§ Problem to work on
Find the word "MLMNRFNLGDIVYFIANGYHIREATVIRTGSGFCTIKFNDNETPAGTRVRVSKLFHTKQEAEVVVEKAHNTLLY" in the material below and gather every line that contains it.

§ Input records
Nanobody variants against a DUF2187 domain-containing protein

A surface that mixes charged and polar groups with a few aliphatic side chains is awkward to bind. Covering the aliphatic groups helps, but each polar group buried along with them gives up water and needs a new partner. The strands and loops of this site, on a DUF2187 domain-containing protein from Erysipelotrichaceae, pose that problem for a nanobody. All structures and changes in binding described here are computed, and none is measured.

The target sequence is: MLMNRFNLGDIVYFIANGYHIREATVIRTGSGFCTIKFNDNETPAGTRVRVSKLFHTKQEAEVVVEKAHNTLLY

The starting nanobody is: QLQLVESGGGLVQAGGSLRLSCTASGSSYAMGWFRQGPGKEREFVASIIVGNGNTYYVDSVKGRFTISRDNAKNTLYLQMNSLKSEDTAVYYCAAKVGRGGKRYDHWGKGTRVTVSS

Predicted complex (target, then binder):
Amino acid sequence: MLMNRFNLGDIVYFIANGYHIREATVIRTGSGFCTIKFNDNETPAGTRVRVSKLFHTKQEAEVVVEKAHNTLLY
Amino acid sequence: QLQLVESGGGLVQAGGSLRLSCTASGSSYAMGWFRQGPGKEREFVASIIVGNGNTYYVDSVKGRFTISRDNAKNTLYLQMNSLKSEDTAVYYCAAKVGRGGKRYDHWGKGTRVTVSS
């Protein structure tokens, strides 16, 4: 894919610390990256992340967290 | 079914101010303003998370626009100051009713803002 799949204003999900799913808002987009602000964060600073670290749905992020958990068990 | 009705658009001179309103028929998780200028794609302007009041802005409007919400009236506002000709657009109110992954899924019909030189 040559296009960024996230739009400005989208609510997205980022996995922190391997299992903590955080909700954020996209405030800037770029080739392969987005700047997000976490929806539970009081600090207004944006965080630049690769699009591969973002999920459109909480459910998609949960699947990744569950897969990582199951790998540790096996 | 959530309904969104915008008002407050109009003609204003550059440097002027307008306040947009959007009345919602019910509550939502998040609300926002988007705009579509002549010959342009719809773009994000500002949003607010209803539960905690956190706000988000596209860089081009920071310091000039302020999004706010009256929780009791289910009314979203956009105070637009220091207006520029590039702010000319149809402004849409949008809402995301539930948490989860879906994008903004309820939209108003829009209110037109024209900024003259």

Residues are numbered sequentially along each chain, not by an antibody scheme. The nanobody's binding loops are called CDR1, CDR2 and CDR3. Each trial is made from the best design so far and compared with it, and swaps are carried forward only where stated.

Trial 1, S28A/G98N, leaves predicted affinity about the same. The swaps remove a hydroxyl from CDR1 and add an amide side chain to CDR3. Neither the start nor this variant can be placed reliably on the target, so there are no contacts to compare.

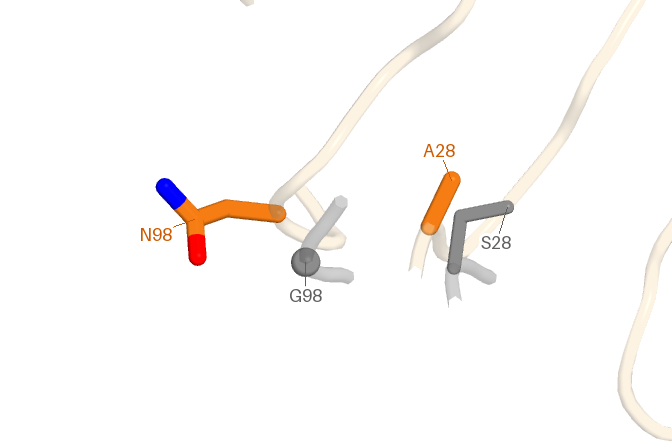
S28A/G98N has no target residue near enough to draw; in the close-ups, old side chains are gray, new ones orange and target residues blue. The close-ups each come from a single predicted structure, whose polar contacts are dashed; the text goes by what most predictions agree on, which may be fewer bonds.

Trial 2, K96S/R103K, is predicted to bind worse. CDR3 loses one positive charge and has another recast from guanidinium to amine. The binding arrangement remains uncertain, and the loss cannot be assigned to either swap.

§ Completed exercise
The target sequence is: MLMNRFNLGDIVYFIANGYHIREATVIRTGSGFCTIKFNDNETPAGTRVRVSKLFHTKQEAEVVVEKAHNTLLY
Amino acid sequence: MLMNRFNLGDIVYFIANGYHIREATVIRTGSGFCTIKFNDNETPAGTRVRVSKLFHTKQEAEVVVEKAHNTLLY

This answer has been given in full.